近年来随着城市化的快速发展,农民工的城市融入问题逐渐进入管理者和研究界的视域。农民工的城市融入问题包括从经济到社会、从物质到精神全方位多层面的诸多问题。一般情况下,人们最易于关注的仍是农民工在城市物质生活方面的问题,很少有人关注农民工的精神文化生活问题。但是,经济社会发展必须全面、协调、可持续,只重物质淡化精神,只有经济没有文化,势必造成发展的停顿或者畸形,农民工杨新的打工经历就是活生生的例证。

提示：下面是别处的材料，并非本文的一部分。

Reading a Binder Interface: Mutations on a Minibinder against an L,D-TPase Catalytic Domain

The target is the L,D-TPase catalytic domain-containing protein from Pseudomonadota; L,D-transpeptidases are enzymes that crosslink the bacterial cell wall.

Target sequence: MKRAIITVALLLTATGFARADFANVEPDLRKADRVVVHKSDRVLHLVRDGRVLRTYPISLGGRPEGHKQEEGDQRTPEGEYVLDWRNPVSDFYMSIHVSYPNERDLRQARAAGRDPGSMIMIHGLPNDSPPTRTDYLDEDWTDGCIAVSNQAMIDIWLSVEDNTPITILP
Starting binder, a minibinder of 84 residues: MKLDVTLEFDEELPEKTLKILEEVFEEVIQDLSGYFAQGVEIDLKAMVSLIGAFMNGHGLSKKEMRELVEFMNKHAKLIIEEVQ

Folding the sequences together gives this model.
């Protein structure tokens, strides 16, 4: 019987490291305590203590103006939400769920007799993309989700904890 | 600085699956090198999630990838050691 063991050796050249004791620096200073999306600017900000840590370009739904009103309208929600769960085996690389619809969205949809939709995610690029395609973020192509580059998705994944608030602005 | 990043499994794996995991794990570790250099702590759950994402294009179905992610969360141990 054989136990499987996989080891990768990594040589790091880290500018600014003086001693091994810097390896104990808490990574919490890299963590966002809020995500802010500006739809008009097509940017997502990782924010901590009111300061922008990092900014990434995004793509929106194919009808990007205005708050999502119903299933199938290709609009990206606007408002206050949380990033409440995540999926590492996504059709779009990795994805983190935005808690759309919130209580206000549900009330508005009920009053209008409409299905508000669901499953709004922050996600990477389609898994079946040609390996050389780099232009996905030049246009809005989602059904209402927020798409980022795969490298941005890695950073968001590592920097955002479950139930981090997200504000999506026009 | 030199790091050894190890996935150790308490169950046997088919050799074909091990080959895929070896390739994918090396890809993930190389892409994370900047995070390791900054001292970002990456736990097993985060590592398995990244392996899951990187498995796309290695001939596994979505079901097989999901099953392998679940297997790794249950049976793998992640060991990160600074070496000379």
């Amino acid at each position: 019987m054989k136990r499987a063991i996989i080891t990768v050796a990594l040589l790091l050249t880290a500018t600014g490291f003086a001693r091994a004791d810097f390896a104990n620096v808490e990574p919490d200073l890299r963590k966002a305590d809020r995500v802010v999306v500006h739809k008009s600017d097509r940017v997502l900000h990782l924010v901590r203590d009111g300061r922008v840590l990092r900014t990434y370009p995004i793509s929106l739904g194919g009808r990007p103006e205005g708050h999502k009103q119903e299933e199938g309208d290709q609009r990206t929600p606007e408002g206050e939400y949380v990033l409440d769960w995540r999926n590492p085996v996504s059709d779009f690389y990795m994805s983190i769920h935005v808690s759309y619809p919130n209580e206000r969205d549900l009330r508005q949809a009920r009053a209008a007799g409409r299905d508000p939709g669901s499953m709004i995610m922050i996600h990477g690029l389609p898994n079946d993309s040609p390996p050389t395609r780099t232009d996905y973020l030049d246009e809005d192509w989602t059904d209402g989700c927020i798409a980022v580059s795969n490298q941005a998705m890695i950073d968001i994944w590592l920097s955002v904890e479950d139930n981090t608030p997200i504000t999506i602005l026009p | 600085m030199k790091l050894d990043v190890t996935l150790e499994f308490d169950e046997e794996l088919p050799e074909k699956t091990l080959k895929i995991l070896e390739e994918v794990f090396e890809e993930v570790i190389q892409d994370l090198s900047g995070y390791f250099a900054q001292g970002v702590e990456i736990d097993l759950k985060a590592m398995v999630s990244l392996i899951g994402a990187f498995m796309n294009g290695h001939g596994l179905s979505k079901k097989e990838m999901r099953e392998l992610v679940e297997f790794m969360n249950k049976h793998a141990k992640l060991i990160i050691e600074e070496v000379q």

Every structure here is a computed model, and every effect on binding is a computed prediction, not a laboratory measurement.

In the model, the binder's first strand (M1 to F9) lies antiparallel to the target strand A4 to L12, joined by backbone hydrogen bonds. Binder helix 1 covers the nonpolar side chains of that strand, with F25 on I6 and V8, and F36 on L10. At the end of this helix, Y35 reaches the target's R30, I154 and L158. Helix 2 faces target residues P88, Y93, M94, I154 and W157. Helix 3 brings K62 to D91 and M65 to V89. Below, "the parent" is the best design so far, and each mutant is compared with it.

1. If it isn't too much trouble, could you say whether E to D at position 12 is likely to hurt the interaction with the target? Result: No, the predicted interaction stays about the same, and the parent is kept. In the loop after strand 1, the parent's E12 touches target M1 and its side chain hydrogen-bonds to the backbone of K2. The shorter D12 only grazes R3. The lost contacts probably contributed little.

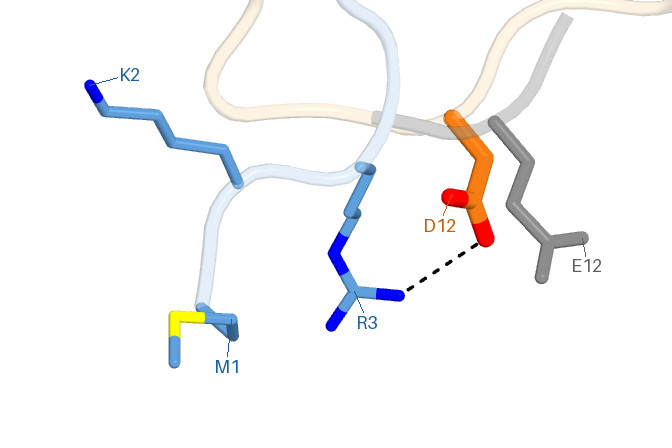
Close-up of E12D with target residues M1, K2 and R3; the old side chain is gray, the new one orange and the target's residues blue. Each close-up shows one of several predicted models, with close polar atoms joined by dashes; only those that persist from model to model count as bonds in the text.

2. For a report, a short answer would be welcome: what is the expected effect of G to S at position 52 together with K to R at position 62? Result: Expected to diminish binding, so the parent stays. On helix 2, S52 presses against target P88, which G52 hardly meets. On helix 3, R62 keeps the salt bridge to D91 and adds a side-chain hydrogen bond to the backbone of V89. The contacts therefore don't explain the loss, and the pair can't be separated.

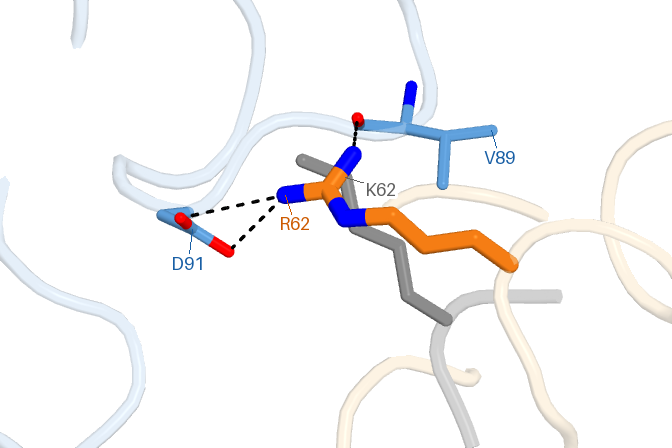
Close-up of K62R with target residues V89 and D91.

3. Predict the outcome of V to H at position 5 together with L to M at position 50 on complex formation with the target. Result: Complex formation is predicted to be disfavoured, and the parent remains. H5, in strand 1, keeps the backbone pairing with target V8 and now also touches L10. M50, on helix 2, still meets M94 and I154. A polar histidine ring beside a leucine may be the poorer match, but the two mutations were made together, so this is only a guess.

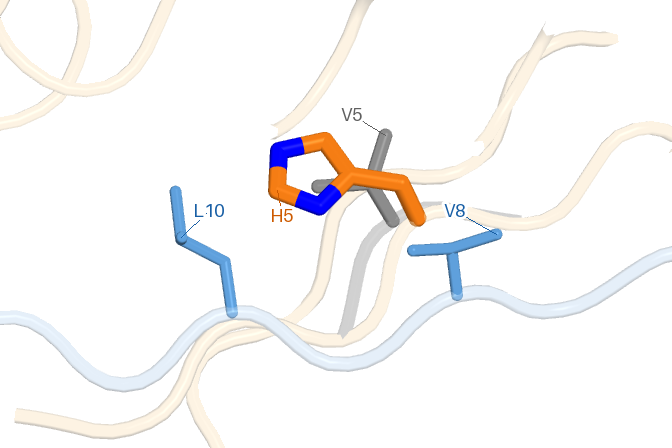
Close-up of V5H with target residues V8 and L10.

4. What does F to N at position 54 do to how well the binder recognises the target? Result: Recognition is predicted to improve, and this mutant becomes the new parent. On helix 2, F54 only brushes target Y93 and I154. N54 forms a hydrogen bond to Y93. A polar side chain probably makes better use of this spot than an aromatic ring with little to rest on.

农民工在城市生存发展,除了给予他们公平合理的经济待遇外,还需为他们提供普遍无差别的公共文化产品及服务。

——宁夏社会科学院农村经济研究所副所长、研究员 李禄胜

2012年8月下旬的一个晚上,华灯初上,宁夏回族自治区首府银川市西夏区工人文化宫旁边的露天广场上,吃过晚饭的市民三三两两汇聚过来,伴随着欢快浪漫的舞曲开始翩翩起舞,这是近年来每逢夏季例行的、自发的、持续近四个月的广场演出。广场的另一侧,一群穿着有别于市民操着一口秦陇腔的人围拢成一个大圈,里圈的人蹲坐,外圈的人站立,一个个聚精会神地听着站在场地中央的人清唱秦腔。那清唱秦腔的人是一个三十岁左右的壮实汉子,浓眉大眼,脸盘方正,洁白的衬衣与古铜色的皮肤相衬显得十分精神。他叫杨新,宁夏回族自治区固原市原州区六盘山镇人,现在银川市西夏区一家百货商场做维修工兼搬运工。

在泉州的日子

访谈者:你秦腔唱得有板有眼,专门跟人学的吧?杨新:没有,自己个儿琢磨的。

访谈者:在银川日子怎么样?

杨新:马马虎虎吧,不过比以前强多了。

访谈者:以前都干什么?

杨新:1998年16岁初中辍学没事干就去了福建。当时搞闽宁合作,福建泉州的一个食品加工厂来我们原州区招工,我就报名去了。

访谈者:你们一起去了多少人?

杨新:好像有四十多人吧,我记得刚好坐满了一辆大客车。

访谈者:那个工厂生产什么食品?

杨新:主要生产普通糕点,有时也生产品牌糕点。

访谈者:效益怎么样?

杨新:还可以,我去的第三年就扩大了规模。

访谈者:那你们的待遇该不错吧?

杨新:很一般,在当地属于中下水平。

访谈者:为什么?

杨新:人家当地人嫌工资低不愿干,才招咱们落后地区的人嘛。

访谈者:每天工作多长时间?

杨新:一般十个小时,两班倒。

访谈者:下班后都干什么?

杨新:还能干什么,除了吃饭就是睡觉!我们是政府负责输出的劳务人员,厂里管得很严,没有特别事情不允许外出。

访谈者:这么说你们业余时间只能待在宿舍里?

杨新:不待在宿舍还能咋的?

访谈者:当然,待在宿舍可以看电视。

杨新:那时宿舍还没有电视。

访谈者:厂里有娱乐设施吗?

杨新:没有。我们经常会打扑克,一副扑克牌磨得数字都看不清了。

访谈者:有书看吗?

杨新:没有。再说像我这样连初中都没有毕业的人能看什么书。

访谈者:缺少文娱活动,时间长了肯定会想家的。

杨新:咋不想啊,周围人生地不熟,举目无亲,不由人不想家。

访谈者:想家了就怎么办呢?

杨新:很想大哭一场,可是一个大小伙子,哇哇大哭,会招人笑话,于是我们就吼几声秦腔解闷。

访谈者:吼秦腔?

杨新:是的,吼几声秦腔。

访谈者:你那时就会唱秦腔?

杨新:不怎么会,从小就看秦腔戏剧,听村里人唱秦腔,灌了很多耳音,那时心情郁闷,一张口就唱出来了。

访谈者:为什么不唱流行歌曲?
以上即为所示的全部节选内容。